Esperti internazionali riuniti in un’aula del Parlamento Europeo di Bruxelles il 28 giugno hanno denunciato la prossima implosione del sistema dell’Euro e suggerito modi alternativi di cooperazione tra le nazioni europee. La conferenza, intitolata “Il futuro dell’UE; un nuovo modello di cooperazione tra Stati sovrani” è stata organizzata da Marco Zanni, europarlamentare indipendente iscritto al gruppo ENL e ha visto come relatori Alberto Bagnai dell’Università di Pescara; Liz Bilney, AD dell’organizzazione britannica “Leave.eu”; l’economista della Lega Nord Claudio Borghi; Michele Geraci, capo del China Economic Policy Program alla Nottingham University e docente all’Università di Zhejiang; e Giandomenico Magone dell’European University Institute a Firenze.
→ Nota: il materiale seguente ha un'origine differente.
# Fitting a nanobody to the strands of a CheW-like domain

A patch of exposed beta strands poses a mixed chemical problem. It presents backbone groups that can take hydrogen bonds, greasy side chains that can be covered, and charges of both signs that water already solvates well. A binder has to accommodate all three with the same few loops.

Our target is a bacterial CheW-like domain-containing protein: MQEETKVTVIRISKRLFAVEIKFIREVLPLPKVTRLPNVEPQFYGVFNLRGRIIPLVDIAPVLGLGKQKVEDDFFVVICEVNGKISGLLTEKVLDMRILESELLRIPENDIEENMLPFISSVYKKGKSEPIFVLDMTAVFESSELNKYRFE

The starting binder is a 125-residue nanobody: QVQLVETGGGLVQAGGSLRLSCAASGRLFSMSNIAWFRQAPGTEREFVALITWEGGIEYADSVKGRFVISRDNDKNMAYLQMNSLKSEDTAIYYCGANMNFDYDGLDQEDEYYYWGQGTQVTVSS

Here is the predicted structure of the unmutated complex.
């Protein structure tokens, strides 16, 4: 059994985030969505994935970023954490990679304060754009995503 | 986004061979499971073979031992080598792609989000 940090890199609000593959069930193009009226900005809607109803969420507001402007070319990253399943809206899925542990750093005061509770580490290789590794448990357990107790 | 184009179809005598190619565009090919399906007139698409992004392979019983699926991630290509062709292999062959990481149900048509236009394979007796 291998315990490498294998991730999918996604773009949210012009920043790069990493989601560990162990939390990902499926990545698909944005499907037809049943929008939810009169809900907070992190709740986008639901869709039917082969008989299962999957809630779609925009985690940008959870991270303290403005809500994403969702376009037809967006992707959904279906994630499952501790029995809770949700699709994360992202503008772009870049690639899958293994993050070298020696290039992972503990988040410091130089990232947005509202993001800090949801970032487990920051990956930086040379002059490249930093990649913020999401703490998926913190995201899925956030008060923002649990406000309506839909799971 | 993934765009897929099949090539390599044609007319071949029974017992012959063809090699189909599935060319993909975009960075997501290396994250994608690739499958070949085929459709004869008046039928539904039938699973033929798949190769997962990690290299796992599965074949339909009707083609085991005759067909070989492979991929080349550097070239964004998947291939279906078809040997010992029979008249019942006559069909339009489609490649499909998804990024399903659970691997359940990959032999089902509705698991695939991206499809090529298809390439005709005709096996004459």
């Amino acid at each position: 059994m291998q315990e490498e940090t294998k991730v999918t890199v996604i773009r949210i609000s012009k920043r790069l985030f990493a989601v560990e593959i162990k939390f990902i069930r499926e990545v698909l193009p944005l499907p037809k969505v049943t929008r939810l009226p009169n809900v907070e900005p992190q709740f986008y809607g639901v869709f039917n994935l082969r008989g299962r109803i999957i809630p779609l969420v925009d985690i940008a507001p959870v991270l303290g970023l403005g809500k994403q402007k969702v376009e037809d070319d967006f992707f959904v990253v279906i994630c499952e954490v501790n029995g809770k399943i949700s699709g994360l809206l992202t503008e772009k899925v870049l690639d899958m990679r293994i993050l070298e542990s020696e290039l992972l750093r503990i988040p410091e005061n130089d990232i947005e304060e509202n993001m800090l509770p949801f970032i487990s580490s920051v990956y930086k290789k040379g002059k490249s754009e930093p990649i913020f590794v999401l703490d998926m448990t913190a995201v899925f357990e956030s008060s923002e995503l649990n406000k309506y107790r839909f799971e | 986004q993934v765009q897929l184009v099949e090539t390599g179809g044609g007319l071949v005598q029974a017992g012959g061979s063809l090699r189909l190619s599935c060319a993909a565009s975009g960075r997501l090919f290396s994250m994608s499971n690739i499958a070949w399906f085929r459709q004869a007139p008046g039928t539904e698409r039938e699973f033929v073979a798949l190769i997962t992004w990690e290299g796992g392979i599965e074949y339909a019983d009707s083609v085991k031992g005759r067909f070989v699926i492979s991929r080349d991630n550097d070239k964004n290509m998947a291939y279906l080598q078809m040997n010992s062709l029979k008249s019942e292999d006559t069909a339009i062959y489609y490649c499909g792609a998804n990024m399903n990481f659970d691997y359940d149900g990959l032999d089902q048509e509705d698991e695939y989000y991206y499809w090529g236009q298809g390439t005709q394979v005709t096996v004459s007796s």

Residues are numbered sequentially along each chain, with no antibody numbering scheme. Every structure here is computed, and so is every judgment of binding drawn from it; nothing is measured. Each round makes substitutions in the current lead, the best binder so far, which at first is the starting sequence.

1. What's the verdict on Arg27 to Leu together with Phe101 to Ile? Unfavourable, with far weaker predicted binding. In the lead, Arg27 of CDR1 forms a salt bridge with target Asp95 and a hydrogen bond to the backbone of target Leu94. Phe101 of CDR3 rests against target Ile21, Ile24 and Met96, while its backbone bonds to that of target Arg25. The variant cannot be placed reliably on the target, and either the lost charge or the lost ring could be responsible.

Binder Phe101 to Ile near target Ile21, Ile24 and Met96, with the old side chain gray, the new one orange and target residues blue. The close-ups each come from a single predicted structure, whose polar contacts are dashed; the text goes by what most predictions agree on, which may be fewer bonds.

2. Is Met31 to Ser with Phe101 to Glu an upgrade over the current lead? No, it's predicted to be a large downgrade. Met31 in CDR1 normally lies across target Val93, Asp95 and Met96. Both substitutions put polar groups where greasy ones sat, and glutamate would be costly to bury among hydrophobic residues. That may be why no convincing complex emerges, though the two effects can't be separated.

Come ha sostenuto Zanni avviando i lavori, “L’UE non è riuscita ad offrire prosperità, cooperazione o pace ai popoli europei, per cui è ora di cercare alternative”. I relatori hanno mostrato che tali alternative potrebbero essere “l’integrazione funzionale e non territoriale” (Mojano), o il modello ASEAN, in cui i Paesi membri decidono proprie regole per il commercio con l’estero (Geraci), e passa necessariamente per banche centrali non indipendenti dai governi (Borghi) e il ritorno a sistemi monetari nazionali (Bagnai).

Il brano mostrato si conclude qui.